*TASK*. Every line holding "MSTDLIEAIVKFVKELIAQGKTEEEIVAALKEKFGNSKYNQFYKDLAEELLSEAKGEDVYPFTL" should be copied from the records below.

*MATERIAL FOR THE TASK*.
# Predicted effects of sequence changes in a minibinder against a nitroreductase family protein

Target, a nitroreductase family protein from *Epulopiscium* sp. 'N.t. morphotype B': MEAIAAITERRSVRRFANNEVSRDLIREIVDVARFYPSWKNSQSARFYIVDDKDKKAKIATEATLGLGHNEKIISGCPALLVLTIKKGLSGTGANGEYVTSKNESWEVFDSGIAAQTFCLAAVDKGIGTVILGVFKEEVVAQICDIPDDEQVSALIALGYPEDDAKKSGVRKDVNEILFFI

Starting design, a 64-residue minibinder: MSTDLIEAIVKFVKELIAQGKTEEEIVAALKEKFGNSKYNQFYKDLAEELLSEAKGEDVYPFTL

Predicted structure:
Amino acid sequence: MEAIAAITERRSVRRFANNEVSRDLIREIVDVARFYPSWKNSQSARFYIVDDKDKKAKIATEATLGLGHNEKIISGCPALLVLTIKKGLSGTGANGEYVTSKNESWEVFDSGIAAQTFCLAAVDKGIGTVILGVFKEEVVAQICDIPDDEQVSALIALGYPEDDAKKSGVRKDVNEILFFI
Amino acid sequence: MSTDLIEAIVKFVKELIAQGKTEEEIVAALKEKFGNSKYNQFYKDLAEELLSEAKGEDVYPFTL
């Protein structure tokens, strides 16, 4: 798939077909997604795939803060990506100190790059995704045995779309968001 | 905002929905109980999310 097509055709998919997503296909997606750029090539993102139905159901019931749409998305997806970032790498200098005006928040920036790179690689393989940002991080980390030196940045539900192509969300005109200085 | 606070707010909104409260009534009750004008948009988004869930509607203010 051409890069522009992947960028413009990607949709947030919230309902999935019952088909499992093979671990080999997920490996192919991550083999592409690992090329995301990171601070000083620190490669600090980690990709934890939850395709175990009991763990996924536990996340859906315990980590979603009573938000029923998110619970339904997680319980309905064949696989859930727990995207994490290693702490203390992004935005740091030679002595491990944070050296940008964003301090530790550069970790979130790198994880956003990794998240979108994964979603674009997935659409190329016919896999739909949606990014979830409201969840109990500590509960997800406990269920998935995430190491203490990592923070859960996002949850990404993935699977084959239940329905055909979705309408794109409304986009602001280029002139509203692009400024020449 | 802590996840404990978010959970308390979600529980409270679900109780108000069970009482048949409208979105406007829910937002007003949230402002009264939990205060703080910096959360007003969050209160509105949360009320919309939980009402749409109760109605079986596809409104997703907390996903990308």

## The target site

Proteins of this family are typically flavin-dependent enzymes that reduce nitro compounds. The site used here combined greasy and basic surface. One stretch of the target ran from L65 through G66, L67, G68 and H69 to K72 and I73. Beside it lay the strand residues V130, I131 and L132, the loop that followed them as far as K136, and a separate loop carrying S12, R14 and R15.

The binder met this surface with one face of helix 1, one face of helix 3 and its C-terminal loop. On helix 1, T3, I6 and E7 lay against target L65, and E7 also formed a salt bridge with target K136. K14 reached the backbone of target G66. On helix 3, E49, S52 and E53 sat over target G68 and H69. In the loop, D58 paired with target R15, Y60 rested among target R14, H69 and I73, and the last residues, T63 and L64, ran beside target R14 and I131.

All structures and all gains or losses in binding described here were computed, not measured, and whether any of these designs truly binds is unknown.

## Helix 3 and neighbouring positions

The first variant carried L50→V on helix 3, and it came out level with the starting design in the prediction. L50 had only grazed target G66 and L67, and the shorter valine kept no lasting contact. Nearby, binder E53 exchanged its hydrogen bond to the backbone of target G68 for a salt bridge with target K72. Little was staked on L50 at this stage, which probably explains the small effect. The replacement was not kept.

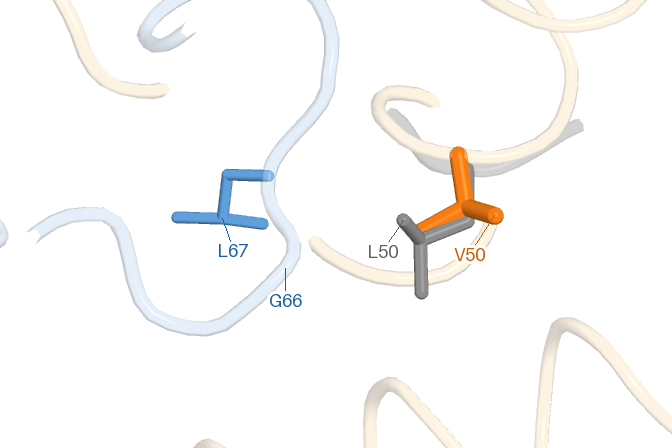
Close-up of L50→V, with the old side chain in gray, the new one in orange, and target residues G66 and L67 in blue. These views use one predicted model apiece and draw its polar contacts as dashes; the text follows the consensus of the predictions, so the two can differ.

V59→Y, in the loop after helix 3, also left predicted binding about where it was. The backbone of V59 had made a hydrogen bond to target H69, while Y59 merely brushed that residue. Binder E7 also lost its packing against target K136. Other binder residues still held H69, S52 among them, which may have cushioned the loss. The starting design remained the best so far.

*OUTPUT OF THE EXERCISE*.
Starting design, a 64-residue minibinder: MSTDLIEAIVKFVKELIAQGKTEEEIVAALKEKFGNSKYNQFYKDLAEELLSEAKGEDVYPFTL
Amino acid sequence: MSTDLIEAIVKFVKELIAQGKTEEEIVAALKEKFGNSKYNQFYKDLAEELLSEAKGEDVYPFTL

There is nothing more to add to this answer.